§ Your objective:
Copy every line of the following data that includes the string "variant".

§ Information supplied:
- - - - - - -

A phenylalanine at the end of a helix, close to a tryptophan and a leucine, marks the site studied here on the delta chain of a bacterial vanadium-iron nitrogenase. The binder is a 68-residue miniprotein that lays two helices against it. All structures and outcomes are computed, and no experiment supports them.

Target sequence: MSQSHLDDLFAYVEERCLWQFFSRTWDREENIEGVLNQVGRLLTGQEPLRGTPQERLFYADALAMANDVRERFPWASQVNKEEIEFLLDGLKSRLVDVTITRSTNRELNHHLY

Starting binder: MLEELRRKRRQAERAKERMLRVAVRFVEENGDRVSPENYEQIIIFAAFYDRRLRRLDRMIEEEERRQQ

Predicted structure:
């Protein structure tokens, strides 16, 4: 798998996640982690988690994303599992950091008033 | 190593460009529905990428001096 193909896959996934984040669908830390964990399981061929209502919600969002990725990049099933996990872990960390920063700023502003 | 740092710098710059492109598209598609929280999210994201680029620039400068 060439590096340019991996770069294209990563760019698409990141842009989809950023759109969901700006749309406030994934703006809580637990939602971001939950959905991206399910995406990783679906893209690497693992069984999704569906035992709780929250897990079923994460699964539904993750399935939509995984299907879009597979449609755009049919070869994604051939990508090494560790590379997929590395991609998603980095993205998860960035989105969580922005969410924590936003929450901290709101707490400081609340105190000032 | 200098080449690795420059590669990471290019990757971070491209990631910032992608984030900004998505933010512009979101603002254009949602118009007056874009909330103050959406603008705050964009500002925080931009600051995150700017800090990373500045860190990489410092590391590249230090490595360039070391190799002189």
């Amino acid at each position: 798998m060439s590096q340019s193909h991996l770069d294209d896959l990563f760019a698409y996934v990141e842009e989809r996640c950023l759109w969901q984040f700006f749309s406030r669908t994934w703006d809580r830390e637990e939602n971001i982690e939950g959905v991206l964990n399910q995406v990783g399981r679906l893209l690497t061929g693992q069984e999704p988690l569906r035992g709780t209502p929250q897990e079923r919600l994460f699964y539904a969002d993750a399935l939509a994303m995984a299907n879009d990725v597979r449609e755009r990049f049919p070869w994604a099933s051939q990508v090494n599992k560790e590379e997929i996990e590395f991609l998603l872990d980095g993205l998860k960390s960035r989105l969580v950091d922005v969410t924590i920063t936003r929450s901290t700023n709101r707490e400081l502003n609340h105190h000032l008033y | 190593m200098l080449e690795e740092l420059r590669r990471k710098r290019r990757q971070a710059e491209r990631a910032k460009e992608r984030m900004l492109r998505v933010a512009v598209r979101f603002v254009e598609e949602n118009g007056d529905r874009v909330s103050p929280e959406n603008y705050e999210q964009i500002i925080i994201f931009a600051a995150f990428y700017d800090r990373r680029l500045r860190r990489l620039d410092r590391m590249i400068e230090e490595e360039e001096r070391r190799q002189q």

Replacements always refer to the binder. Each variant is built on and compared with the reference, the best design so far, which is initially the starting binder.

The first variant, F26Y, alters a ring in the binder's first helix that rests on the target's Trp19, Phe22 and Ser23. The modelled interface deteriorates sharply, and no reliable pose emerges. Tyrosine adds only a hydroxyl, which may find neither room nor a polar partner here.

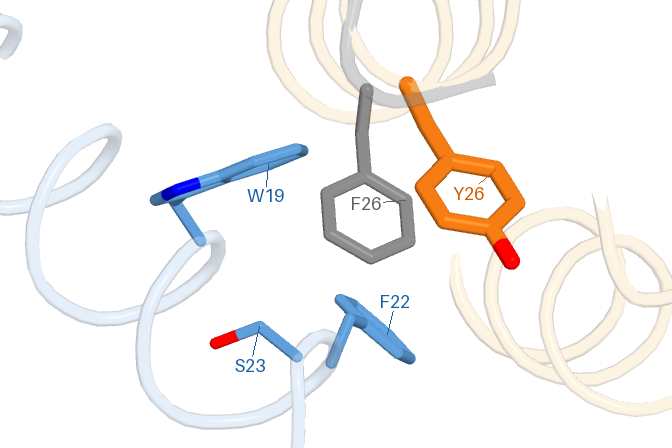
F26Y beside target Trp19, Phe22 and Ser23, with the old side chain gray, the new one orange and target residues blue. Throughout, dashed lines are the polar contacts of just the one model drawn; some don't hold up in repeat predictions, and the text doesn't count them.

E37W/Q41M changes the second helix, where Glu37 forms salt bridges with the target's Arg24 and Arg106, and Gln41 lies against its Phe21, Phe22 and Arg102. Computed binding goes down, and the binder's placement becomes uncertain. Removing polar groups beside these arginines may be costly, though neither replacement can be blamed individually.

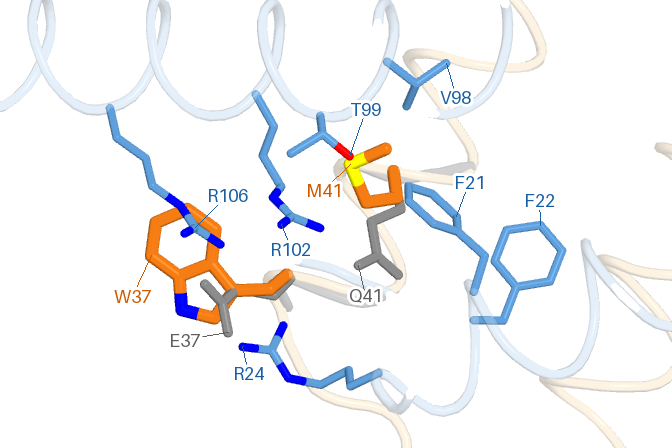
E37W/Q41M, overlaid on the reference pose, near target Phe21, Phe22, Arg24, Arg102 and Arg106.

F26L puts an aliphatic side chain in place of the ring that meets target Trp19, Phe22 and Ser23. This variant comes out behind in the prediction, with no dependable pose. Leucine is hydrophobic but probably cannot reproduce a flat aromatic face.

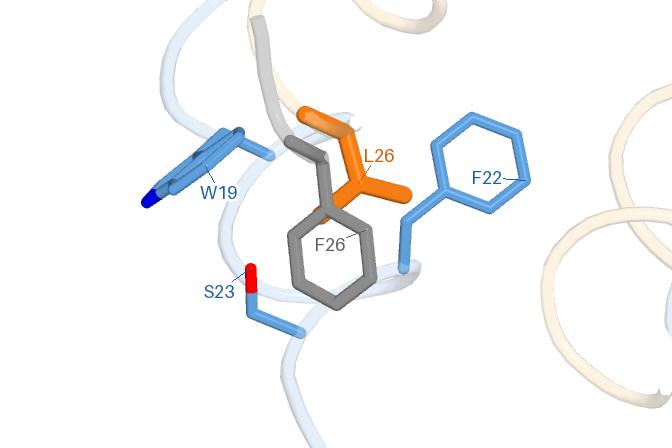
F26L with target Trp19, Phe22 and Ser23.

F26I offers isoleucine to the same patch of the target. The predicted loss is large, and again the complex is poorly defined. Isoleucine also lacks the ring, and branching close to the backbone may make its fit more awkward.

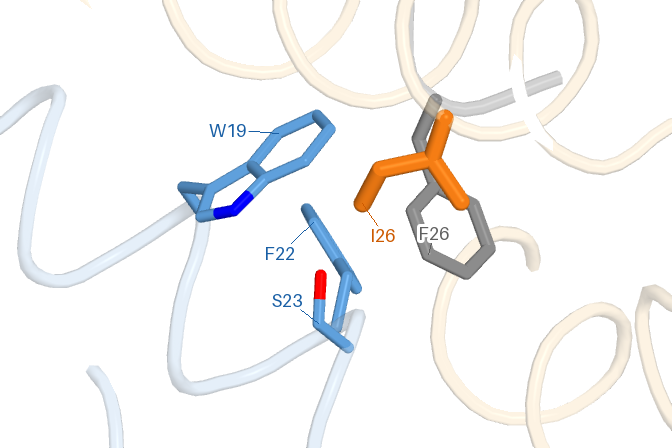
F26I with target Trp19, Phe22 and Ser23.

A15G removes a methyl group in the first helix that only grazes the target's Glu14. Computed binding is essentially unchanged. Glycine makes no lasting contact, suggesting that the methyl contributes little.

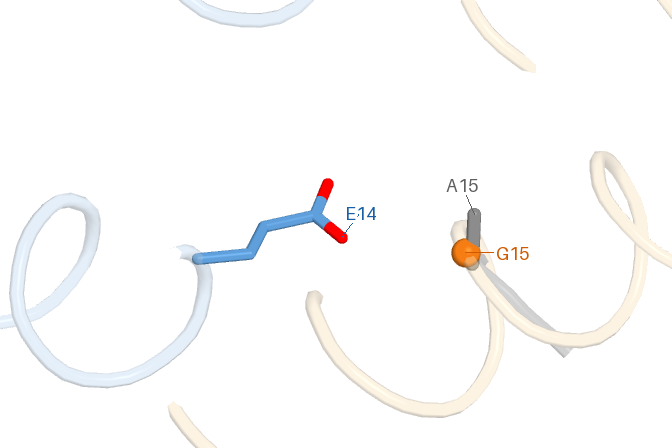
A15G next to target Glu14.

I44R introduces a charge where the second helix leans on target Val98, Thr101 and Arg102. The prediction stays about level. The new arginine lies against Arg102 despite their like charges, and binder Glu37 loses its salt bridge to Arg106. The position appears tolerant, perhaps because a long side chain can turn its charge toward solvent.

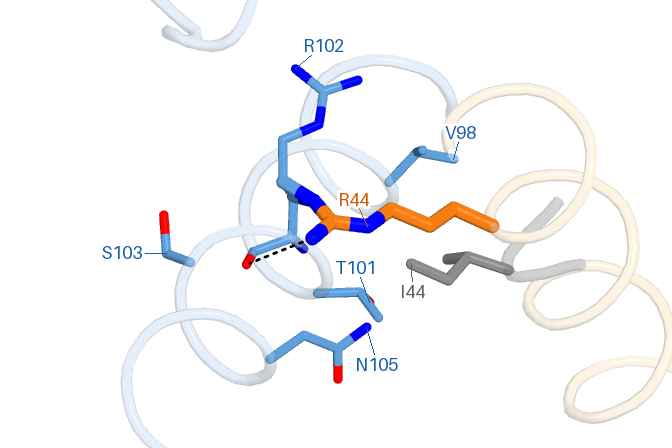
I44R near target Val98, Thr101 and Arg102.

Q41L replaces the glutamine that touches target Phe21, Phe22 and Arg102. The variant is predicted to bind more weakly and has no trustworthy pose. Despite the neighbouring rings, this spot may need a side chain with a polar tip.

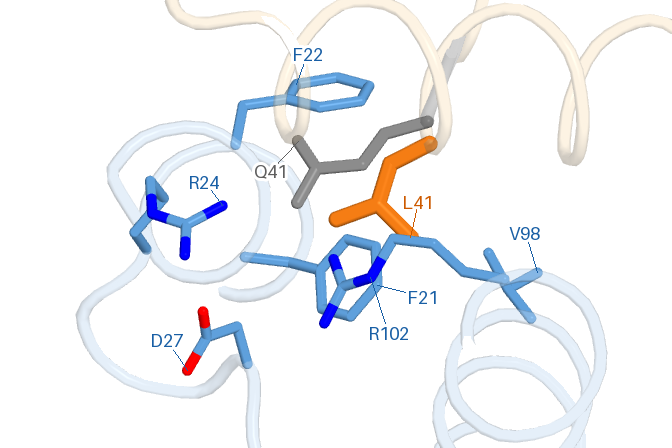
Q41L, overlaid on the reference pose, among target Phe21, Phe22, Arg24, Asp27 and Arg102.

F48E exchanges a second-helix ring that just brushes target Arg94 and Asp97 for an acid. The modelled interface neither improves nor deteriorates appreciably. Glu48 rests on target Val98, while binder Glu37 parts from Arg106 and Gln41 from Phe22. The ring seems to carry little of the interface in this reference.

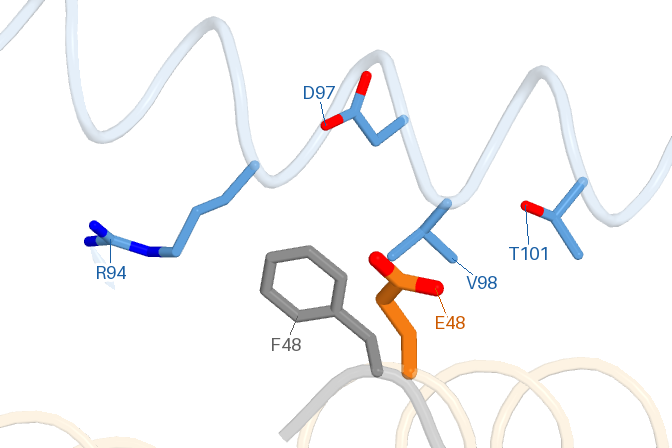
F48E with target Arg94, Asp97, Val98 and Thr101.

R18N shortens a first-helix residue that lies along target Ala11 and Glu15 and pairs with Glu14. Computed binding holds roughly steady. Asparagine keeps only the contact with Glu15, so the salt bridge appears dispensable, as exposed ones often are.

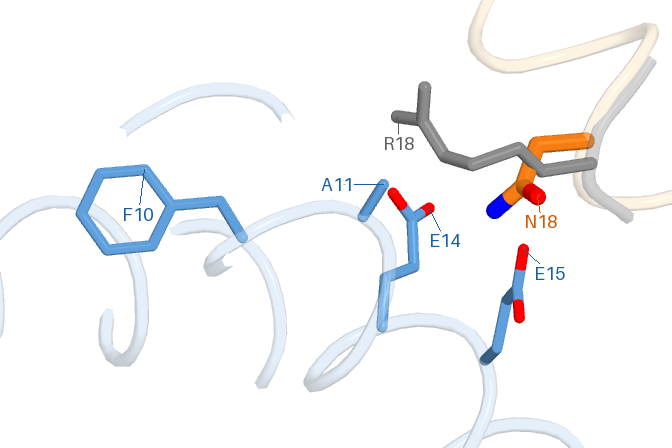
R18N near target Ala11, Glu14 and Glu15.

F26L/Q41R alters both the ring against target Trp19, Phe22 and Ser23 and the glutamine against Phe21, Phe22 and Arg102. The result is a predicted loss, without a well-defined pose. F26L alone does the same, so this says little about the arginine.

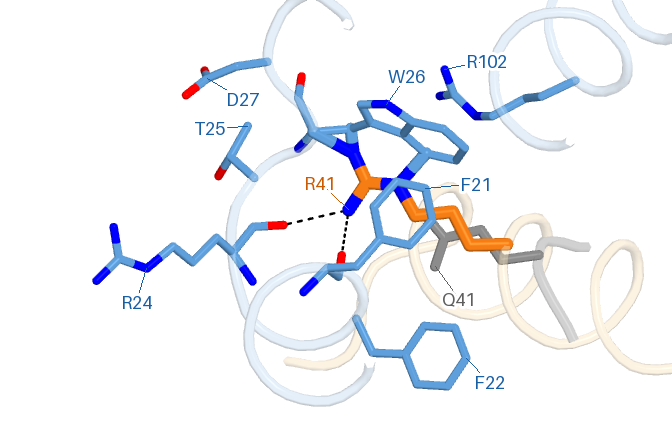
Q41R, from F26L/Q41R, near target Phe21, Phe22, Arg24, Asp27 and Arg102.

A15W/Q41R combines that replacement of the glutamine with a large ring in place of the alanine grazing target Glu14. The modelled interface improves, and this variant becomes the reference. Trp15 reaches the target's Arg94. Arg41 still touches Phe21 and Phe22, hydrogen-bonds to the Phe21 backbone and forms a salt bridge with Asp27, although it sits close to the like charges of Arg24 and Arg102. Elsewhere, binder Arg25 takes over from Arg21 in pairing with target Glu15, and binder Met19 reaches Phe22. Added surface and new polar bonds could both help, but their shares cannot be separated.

- - - - - - -

§ Completed task:
Replacements always refer to the binder. Each variant is built on and compared with the reference, the best design so far, which is initially the starting binder.
The first variant, F26Y, alters a ring in the binder's first helix that rests on the target's Trp19, Phe22 and Ser23. The modelled interface deteriorates sharply, and no reliable pose emerges. Tyrosine adds only a hydroxyl, which may find neither room nor a polar partner here.
F26L puts an aliphatic side chain in place of the ring that meets target Trp19, Phe22 and Ser23. This variant comes out behind in the prediction, with no dependable pose. Leucine is hydrophobic but probably cannot reproduce a flat aromatic face.
Q41L replaces the glutamine that touches target Phe21, Phe22 and Arg102. The variant is predicted to bind more weakly and has no trustworthy pose. Despite the neighbouring rings, this spot may need a side chain with a polar tip.
A15W/Q41R combines that replacement of the glutamine with a large ring in place of the alanine grazing target Glu14. The modelled interface improves, and this variant becomes the reference. Trp15 reaches the target's Arg94. Arg41 still touches Phe21 and Phe22, hydrogen-bonds to the Phe21 backbone and forms a salt bridge with Asp27, although it sits close to the like charges of Arg24 and Arg102. Elsewhere, binder Arg25 takes over from Arg21 in pairing with target Glu15, and binder Met19 reaches Phe22. Added surface and new polar bonds could both help, but their shares cannot be separated.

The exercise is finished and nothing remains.